* Exercise goal: If a line of the records holds the word "from", copy it out.

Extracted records
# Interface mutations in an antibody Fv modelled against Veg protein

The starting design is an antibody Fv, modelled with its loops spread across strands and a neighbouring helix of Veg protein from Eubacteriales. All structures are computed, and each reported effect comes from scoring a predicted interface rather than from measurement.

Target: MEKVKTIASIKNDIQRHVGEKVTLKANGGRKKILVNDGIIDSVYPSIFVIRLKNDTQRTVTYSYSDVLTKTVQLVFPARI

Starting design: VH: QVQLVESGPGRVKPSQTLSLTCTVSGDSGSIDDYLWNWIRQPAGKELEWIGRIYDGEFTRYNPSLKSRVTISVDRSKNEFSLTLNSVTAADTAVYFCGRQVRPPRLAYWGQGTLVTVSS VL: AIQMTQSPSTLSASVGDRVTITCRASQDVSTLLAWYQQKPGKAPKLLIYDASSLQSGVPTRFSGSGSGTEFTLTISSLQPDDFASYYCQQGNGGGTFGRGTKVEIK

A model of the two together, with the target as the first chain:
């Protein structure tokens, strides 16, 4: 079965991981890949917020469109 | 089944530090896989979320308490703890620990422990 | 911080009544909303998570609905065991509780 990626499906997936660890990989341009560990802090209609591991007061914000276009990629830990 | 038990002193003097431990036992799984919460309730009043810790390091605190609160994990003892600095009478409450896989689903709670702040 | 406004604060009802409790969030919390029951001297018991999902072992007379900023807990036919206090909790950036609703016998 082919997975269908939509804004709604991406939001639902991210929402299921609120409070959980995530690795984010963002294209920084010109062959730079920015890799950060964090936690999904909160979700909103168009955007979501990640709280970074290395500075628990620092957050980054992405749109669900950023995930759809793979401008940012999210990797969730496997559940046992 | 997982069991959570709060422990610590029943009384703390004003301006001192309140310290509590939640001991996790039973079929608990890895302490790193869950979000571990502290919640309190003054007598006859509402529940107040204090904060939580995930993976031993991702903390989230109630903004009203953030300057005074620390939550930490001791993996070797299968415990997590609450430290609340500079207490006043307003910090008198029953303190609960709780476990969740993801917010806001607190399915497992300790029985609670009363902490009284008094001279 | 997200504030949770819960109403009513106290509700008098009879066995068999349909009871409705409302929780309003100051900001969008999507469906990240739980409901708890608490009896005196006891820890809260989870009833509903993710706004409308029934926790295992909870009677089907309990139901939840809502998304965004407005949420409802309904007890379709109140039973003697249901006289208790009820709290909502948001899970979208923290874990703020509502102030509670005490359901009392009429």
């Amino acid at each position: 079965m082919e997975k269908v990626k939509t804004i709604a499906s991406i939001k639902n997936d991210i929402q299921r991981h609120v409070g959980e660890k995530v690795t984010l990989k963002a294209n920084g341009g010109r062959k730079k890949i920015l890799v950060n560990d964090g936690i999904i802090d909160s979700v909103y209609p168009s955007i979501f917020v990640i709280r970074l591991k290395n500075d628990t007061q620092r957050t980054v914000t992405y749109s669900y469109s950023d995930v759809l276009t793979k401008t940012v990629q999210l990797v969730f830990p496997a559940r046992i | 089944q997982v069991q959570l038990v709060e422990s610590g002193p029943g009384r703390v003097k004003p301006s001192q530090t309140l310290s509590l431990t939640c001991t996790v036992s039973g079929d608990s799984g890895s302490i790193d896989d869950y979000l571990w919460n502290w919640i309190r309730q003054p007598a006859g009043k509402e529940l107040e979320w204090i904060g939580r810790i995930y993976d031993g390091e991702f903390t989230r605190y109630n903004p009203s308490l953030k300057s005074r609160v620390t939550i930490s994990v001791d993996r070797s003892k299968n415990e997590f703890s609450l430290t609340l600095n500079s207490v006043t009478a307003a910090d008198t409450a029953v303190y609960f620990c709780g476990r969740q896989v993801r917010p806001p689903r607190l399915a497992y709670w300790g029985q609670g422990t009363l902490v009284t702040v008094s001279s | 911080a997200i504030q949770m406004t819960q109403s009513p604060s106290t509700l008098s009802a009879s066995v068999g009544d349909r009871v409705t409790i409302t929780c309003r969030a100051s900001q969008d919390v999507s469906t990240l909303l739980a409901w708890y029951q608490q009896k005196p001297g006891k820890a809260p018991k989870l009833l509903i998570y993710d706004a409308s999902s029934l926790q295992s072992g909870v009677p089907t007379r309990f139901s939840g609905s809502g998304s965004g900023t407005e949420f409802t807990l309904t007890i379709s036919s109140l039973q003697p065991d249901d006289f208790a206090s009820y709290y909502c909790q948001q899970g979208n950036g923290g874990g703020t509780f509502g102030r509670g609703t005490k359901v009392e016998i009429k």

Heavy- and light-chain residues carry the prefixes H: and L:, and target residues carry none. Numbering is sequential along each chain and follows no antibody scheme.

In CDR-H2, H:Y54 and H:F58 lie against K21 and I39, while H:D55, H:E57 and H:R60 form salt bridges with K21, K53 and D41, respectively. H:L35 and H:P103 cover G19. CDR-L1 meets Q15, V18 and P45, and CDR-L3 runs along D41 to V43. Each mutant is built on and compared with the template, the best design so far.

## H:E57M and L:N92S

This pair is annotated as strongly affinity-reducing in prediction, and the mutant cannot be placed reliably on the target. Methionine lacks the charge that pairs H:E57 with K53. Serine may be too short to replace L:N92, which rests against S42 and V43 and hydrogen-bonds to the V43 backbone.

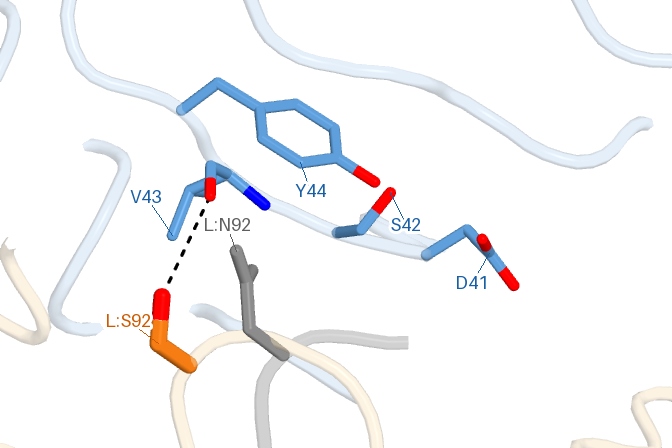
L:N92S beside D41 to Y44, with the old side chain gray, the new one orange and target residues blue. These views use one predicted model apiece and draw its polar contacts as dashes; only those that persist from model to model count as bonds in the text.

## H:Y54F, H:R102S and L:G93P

* Reply to the task:
The starting design is an antibody Fv, modelled with its loops spread across strands and a neighbouring helix of Veg protein from Eubacteriales. All structures are computed, and each reported effect comes from scoring a predicted interface rather than from measurement.
L:N92S beside D41 to Y44, with the old side chain gray, the new one orange and target residues blue. These views use one predicted model apiece and draw its polar contacts as dashes; only those that persist from model to model count as bonds in the text.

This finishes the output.